> **Stored items**:

--------------------------------------------------

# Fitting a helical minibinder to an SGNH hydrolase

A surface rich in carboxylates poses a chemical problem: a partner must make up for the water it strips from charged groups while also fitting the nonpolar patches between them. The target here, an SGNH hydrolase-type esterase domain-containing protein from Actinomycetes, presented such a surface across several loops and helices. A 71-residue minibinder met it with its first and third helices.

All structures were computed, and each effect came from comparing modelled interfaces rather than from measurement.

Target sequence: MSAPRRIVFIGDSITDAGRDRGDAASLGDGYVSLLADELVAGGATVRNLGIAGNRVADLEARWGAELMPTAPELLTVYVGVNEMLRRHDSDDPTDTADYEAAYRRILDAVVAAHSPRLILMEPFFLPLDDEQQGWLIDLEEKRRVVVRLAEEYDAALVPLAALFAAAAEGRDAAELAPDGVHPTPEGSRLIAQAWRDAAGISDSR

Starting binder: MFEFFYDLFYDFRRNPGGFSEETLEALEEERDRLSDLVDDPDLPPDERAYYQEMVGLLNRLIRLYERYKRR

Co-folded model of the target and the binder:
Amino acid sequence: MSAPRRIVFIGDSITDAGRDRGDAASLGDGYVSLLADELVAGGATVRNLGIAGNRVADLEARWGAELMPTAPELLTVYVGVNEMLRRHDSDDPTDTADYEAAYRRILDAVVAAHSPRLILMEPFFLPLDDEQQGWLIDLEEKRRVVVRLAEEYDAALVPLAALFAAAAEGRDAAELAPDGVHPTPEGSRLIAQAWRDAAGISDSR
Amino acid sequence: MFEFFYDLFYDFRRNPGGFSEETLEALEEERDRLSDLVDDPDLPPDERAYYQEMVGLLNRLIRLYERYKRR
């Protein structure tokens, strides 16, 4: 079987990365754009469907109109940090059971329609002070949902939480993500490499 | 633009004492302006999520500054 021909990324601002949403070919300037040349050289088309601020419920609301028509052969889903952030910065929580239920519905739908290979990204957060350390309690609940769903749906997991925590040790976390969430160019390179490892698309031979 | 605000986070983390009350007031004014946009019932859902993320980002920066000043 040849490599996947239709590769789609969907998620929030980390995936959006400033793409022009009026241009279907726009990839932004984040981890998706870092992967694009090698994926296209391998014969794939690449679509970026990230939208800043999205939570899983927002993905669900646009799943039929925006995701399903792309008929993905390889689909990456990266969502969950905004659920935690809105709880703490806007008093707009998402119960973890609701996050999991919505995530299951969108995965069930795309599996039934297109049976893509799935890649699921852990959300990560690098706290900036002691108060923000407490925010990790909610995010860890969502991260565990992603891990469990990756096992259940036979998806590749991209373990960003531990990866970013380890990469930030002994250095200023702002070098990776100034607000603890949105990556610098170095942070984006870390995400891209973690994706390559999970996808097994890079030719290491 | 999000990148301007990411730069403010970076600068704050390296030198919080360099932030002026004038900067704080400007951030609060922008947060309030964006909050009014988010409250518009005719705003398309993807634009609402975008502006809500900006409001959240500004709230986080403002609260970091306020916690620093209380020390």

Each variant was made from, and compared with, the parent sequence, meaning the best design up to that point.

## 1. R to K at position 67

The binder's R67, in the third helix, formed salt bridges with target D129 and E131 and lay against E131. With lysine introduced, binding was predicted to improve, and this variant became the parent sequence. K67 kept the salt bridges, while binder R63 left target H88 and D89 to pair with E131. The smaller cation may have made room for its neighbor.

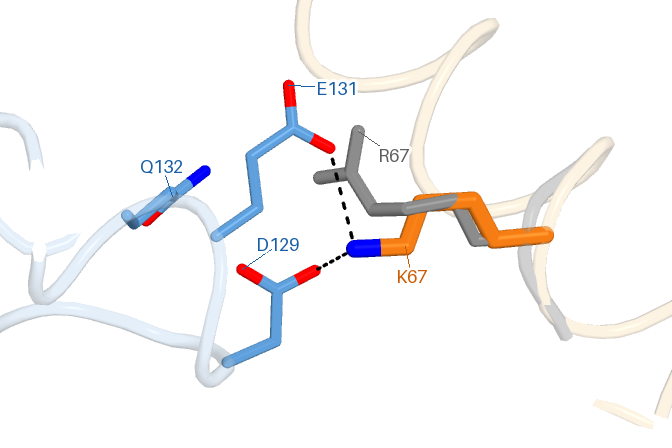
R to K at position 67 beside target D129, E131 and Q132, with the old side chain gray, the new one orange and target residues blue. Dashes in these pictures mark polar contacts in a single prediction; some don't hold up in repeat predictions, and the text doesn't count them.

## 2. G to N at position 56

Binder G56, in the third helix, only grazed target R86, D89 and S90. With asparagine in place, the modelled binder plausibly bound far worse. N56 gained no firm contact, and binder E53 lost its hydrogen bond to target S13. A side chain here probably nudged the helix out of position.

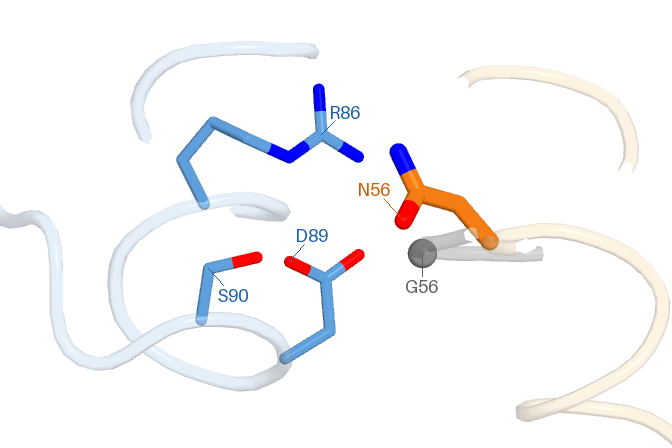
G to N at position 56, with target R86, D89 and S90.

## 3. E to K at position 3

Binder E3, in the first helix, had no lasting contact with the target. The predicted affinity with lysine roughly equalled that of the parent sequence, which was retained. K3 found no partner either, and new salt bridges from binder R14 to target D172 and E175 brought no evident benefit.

--------------------------------------------------

> **What the task asks**: In the entries above, one line contains "A surface rich" and another contains "All structures were". Reproduce exactly those two lines and the lines between them, nothing else.

> **Task solution**:
A surface rich in carboxylates poses a chemical problem: a partner must make up for the water it strips from charged groups while also fitting the nonpolar patches between them. The target here, an SGNH hydrolase-type esterase domain-containing protein from Actinomycetes, presented such a surface across several loops and helices. A 71-residue minibinder met it with its first and third helices.

All structures were computed, and each effect came from comparing modelled interfaces rather than from measurement.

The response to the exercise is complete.